- **PROBLEM**
Please copy out all lines of the entries that contain the word "AsnC".

- **Saved data entries**
--- START ---
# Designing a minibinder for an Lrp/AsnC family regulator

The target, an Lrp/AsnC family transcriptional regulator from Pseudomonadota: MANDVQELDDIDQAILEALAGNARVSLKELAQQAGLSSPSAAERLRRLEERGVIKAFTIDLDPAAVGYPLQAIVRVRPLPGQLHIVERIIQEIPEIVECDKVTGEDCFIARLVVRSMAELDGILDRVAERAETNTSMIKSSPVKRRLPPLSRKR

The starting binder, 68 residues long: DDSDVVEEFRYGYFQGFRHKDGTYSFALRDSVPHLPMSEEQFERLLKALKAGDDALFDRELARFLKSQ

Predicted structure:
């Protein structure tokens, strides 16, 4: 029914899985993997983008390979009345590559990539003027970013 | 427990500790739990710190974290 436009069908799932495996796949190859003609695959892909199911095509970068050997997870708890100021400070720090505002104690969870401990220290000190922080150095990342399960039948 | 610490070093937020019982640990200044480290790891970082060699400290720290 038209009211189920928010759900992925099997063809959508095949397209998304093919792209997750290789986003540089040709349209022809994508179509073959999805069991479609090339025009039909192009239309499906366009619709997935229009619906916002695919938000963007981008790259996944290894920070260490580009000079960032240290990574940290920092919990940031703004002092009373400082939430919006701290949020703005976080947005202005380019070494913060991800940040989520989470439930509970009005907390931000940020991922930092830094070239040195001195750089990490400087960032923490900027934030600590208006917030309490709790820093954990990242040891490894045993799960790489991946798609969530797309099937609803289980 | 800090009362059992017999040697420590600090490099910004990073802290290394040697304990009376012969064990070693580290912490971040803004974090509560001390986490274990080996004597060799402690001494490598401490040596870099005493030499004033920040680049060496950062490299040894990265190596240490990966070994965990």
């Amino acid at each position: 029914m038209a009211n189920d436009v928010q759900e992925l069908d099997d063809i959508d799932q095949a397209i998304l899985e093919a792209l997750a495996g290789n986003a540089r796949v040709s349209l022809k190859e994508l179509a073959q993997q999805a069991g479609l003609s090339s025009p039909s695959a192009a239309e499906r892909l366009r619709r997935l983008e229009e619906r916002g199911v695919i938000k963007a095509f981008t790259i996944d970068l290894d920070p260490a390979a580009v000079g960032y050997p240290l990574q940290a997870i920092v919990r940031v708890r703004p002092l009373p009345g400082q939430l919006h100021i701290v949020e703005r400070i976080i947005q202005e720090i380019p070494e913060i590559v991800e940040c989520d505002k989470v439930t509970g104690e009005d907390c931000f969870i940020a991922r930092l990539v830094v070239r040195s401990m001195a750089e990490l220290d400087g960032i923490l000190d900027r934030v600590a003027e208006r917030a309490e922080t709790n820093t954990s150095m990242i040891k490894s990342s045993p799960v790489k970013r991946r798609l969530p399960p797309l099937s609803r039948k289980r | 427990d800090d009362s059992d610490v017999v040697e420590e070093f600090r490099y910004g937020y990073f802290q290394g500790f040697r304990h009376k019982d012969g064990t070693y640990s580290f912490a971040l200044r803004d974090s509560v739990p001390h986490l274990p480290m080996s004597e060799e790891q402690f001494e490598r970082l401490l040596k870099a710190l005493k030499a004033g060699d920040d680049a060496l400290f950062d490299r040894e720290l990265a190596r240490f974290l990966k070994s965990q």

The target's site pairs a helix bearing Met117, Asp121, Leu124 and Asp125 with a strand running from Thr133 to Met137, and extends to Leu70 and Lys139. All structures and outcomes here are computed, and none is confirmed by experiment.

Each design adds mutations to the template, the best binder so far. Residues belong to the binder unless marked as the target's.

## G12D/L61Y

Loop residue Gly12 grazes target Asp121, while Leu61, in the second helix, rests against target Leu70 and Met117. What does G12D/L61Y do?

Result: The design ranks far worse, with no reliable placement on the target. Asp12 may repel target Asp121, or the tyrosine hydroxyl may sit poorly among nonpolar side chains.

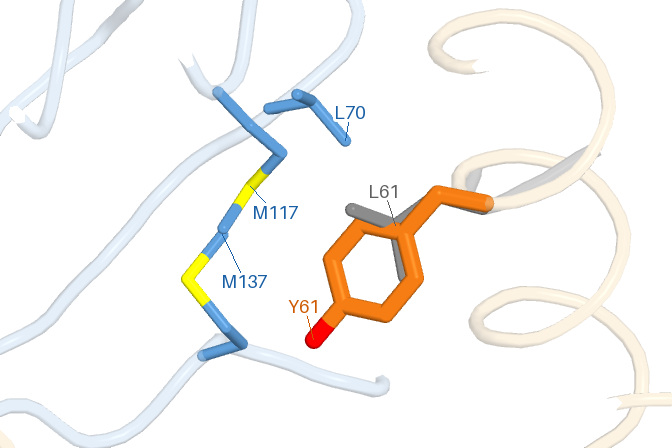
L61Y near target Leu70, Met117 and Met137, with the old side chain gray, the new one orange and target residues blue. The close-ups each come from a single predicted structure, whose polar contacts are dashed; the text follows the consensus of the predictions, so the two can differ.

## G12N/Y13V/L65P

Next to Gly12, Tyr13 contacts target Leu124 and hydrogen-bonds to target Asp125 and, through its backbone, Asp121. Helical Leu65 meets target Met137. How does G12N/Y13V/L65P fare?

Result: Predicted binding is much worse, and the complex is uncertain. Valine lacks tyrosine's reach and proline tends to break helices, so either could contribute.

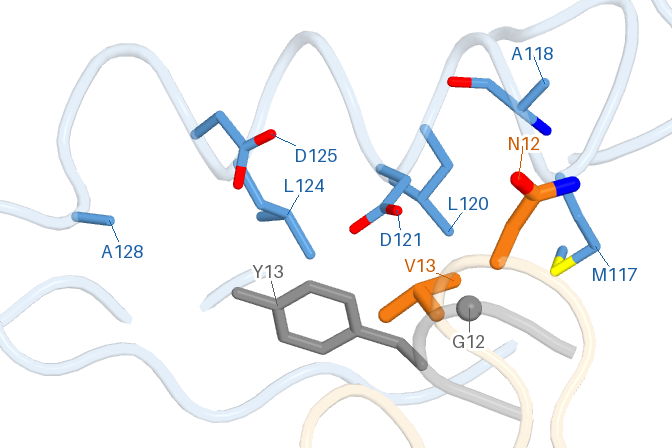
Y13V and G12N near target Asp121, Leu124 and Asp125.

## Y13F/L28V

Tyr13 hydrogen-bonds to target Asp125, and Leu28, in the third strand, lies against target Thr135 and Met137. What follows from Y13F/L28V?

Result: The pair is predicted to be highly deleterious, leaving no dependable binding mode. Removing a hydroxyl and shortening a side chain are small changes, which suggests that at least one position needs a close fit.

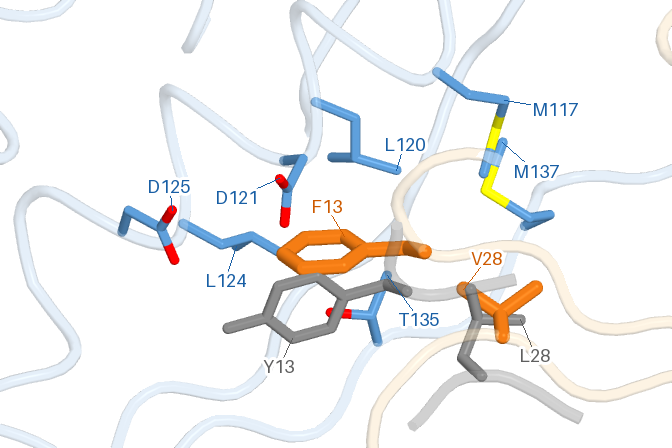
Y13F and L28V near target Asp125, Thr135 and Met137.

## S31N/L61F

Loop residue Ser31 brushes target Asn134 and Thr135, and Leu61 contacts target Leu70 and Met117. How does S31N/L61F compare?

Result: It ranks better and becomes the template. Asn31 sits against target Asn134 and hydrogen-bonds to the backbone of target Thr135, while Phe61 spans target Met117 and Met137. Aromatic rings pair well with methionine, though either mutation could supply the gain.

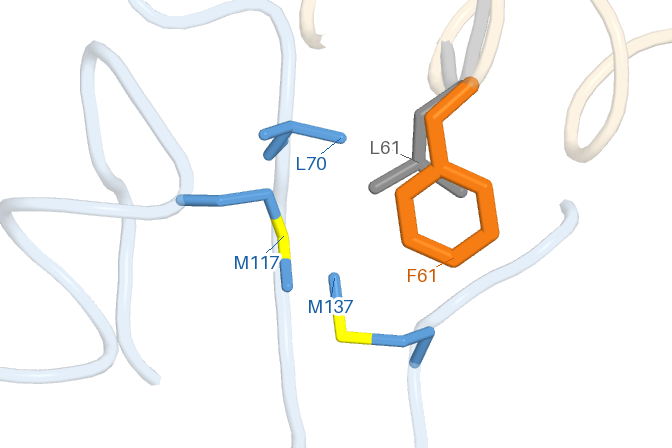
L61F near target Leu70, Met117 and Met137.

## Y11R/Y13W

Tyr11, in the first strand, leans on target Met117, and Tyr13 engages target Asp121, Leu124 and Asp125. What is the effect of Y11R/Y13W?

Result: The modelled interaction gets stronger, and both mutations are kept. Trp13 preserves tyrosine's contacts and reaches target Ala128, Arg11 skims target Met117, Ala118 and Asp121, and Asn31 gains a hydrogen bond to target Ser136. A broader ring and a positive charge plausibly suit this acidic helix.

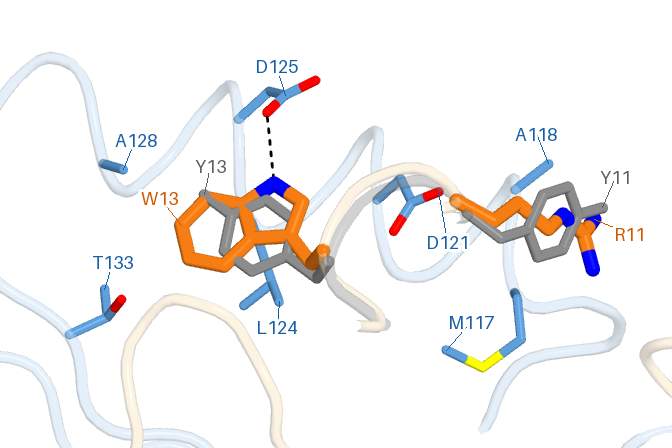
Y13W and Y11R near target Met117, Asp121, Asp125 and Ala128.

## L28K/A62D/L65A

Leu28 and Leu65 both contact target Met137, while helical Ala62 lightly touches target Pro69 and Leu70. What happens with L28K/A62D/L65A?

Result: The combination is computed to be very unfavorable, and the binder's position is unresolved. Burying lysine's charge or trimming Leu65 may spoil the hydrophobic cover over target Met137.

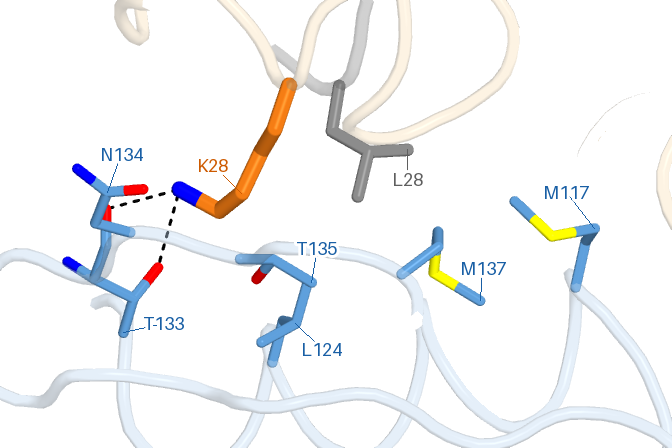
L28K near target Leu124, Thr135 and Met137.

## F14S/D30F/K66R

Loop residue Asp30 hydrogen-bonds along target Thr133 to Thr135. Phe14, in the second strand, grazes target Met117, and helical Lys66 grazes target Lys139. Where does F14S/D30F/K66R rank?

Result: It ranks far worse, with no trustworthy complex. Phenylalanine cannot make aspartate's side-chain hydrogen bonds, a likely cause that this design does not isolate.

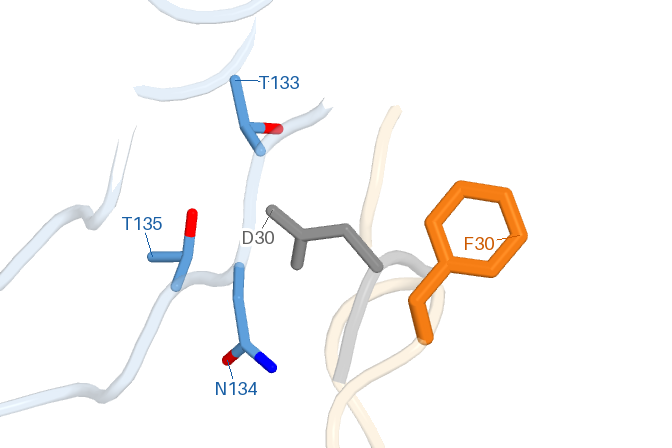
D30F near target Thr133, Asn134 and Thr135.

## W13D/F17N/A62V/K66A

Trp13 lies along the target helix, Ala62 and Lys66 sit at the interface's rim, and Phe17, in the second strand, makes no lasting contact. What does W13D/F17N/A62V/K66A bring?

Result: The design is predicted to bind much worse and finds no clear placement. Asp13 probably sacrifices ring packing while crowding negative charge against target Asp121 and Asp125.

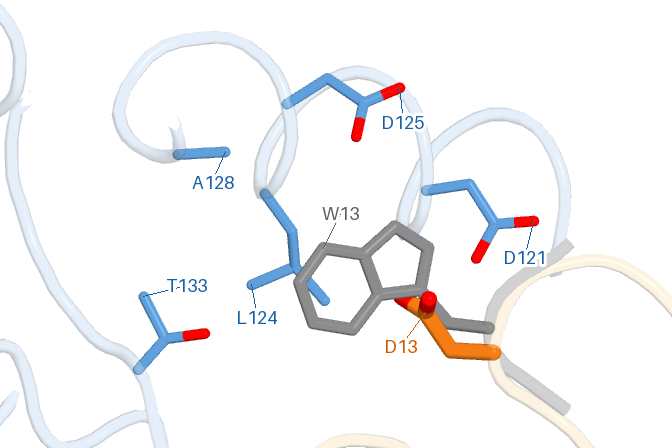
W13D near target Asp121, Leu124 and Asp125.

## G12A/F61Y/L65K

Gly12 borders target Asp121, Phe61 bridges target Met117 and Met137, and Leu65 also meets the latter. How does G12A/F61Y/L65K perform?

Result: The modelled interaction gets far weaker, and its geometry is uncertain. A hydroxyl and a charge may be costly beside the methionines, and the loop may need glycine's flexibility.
--- END ---
- **REPLY**
# Designing a minibinder for an Lrp/AsnC family regulator
The target, an Lrp/AsnC family transcriptional regulator from Pseudomonadota: MANDVQELDDIDQAILEALAGNARVSLKELAQQAGLSSPSAAERLRRLEERGVIKAFTIDLDPAAVGYPLQAIVRVRPLPGQLHIVERIIQEIPEIVECDKVTGEDCFIARLVVRSMAELDGILDRVAERAETNTSMIKSSPVKRRLPPLSRKR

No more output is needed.